= Frobenius manifold =

In the mathematical field of differential geometry, a Frobenius manifold, introduced by Dubrovin, is a flat Riemannian manifold with a certain compatible multiplicative structure on the tangent space. The concept generalizes the notion of Frobenius algebra to tangent bundles.

Frobenius manifolds occur naturally in the subject of symplectic topology, more specifically quantum cohomology. The broadest definition is in the category of Riemannian supermanifolds. We will limit the discussion here to smooth (real) manifolds. A restriction to complex manifolds is also possible.

== Definition ==
Let M be a smooth manifold. An affine flat structure on M is a sheaf T^{f} of vector spaces that pointwisely span TM the tangent bundle and the tangent bracket of pairs of its sections vanishes.

As a local example consider the coordinate vectorfields over a chart of M. A manifold admits an affine flat structure if one can glue together such vectorfields for a covering family of charts.

Let further be given a Riemannian metric g on M. It is compatible to the flat structure if g(X, Y) is locally constant for all flat vector fields X and Y.

A Riemannian manifold admits a compatible affine flat structure if and only if its curvature tensor vanishes everywhere.

A family of commutative products * on TM is equivalent to a section A of S^{2}(T^{*}M) ⊗ TM via

$X*Y = A(X,Y). \,$

We require in addition the property

$g(X*Y,Z)=g(X,Y*Z). \,$

Therefore, the composition g^{#}∘A is a symmetric 3-tensor.

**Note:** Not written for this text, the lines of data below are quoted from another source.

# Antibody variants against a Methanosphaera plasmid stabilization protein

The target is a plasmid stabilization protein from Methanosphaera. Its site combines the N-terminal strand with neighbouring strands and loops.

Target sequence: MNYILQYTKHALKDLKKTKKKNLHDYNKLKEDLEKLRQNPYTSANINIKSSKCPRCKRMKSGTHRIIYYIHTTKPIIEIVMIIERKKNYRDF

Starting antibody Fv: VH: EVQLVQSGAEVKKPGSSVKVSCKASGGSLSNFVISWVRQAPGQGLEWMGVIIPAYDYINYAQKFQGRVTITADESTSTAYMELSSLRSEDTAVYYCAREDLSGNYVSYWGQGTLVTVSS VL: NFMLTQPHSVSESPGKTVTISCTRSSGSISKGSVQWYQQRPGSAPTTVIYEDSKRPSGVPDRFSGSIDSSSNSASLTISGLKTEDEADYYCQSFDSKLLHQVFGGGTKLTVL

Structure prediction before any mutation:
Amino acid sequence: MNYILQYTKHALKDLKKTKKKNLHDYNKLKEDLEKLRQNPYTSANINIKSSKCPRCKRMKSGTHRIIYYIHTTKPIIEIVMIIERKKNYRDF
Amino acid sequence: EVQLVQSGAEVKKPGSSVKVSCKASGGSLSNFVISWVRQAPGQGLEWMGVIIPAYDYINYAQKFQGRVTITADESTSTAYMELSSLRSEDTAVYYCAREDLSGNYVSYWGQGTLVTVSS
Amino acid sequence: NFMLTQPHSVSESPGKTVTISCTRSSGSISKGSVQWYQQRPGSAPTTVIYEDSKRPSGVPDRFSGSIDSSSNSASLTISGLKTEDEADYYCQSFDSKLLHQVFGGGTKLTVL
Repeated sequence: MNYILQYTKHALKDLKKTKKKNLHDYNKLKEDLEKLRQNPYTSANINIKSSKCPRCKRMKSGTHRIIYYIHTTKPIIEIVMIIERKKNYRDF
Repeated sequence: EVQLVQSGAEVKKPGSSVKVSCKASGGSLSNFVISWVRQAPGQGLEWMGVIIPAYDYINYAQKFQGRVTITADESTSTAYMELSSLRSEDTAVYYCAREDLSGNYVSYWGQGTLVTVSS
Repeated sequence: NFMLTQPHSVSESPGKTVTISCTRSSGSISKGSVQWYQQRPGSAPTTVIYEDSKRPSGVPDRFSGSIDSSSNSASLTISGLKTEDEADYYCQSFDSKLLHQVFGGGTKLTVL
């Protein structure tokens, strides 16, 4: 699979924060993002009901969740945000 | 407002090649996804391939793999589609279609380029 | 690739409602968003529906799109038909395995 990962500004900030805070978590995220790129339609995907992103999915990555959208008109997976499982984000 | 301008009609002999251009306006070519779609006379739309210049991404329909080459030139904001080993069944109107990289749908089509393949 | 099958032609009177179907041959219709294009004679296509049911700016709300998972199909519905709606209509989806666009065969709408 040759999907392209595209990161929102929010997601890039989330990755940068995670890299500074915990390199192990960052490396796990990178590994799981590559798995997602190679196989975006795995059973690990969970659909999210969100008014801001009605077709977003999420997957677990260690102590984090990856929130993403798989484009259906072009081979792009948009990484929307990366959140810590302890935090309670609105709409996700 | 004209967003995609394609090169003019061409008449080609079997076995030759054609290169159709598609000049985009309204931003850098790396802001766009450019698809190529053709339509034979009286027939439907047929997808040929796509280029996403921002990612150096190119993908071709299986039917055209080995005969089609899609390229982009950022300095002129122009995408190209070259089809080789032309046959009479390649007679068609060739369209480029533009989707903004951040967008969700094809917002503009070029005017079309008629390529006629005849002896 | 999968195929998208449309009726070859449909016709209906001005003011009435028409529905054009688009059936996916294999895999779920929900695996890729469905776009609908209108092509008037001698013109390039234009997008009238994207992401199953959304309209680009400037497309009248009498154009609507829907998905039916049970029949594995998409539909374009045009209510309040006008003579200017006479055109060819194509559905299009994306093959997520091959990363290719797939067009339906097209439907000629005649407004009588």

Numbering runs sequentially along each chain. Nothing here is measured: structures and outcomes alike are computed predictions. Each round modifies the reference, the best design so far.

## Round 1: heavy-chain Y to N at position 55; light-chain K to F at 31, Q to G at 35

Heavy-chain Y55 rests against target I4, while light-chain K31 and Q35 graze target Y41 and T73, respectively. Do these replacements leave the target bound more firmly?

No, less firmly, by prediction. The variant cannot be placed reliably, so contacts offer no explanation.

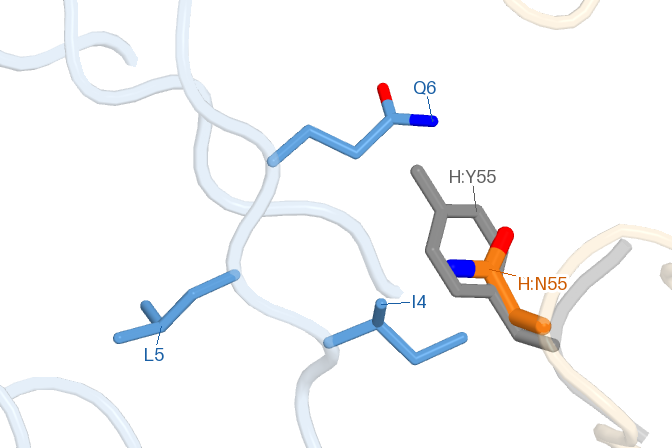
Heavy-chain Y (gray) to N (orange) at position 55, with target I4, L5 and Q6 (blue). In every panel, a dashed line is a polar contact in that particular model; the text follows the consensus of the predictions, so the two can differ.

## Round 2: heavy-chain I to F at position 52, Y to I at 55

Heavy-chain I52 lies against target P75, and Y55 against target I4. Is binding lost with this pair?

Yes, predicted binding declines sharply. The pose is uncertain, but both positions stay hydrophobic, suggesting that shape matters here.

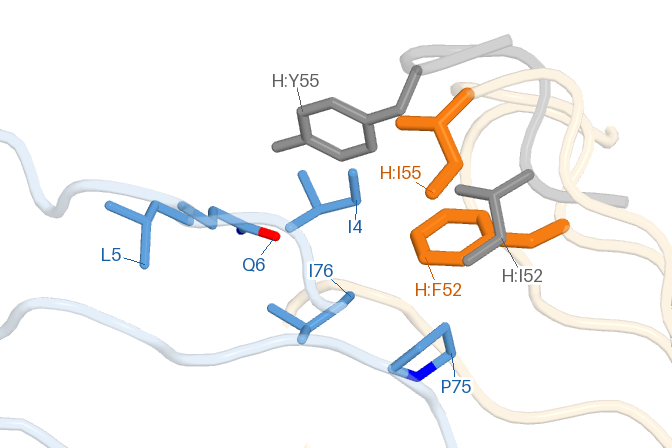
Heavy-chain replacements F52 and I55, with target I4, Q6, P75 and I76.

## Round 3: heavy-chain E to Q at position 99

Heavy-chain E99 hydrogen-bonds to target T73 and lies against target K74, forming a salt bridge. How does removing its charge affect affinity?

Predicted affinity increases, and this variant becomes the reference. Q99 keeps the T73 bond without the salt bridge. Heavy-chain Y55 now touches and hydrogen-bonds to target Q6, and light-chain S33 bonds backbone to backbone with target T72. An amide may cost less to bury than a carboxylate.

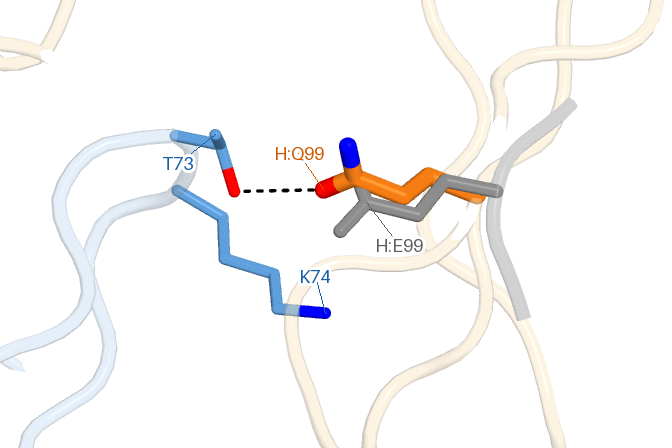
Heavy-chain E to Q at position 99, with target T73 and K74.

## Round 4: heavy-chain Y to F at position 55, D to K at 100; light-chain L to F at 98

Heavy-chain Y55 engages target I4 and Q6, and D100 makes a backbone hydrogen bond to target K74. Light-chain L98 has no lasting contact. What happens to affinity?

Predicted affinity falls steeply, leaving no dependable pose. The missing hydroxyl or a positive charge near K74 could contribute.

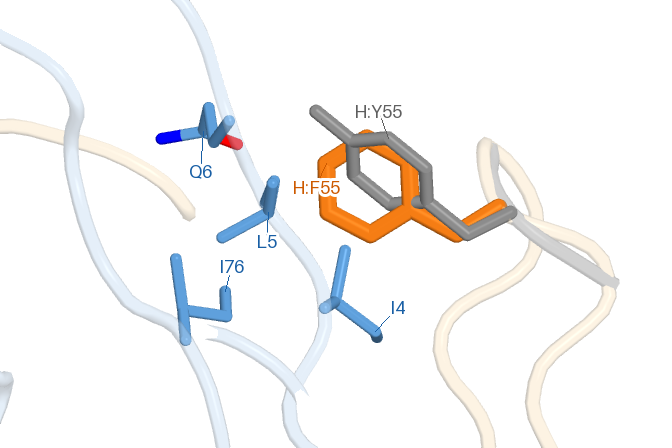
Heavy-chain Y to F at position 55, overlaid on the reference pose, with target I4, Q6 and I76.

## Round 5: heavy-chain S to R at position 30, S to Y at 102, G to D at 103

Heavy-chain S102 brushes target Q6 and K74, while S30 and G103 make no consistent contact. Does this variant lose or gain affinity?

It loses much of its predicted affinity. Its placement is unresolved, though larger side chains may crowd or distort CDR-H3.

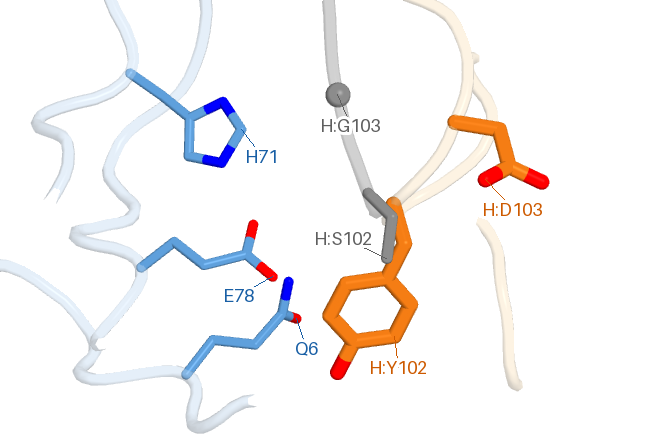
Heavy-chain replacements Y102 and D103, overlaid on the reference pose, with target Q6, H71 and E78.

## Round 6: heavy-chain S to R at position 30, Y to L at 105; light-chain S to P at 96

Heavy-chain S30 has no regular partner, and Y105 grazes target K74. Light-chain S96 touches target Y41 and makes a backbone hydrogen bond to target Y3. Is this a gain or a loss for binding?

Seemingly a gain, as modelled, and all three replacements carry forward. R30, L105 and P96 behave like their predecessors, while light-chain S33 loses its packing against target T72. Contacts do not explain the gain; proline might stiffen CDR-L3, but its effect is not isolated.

Given (g, T^{f}, A), a local potential Φ is a local smooth function such that

$g(A(X,Y),Z)=X[Y[Z[\Phi]]] \,$

for all flat vector fields X, Y, and Z.

A Frobenius manifold (M, g, *) is now a flat Riemannian manifold (M, g) with symmetric 3-tensor A that admits everywhere a local potential and is associative. It follows, in particular, that a linear Frobenius manifold (M, g, *) with constant product is a Frobenius algebra M.

== Elementary properties ==
The associativity of the product * is equivalent to the following quadratic PDE in the local potential Φ
$\Phi_{,abe}g^{ef}\Phi_{,cdf} = \Phi_{,ade}g^{ef}\Phi_{,bcf} \,$
where Einstein's sum convention is implied, Φ_{,a} denotes the partial derivative of the function Φ by the coordinate vectorfield ∂/∂x^{a} which are all assumed to be flat. g^{ef} are the coefficients of the inverse of the metric.

The equation is therefore called associativity equation or Witten–Dijkgraaf–Verlinde–Verlinde (WDVV) equation.

== Examples ==
Beside Frobenius algebras, examples arise from quantum cohomology. Namely, given a semipositive symplectic manifold (M, ω) then there exists an open neighborhood U of 0 in its even quantum cohomology QH^{even}(M, ω) with Novikov ring over C such that the big quantum product *_{a} for a in U is analytic. Now U together with the intersection form g = <·,·> is a (complex) Frobenius manifold.

The second large class of examples of Frobenius manifolds come from the singularity theory. Namely, the space of miniversal deformations of an isolated singularity has a Frobenius manifold structure. This Frobenius manifold structure also relates to Kyoji Saito's primitive forms.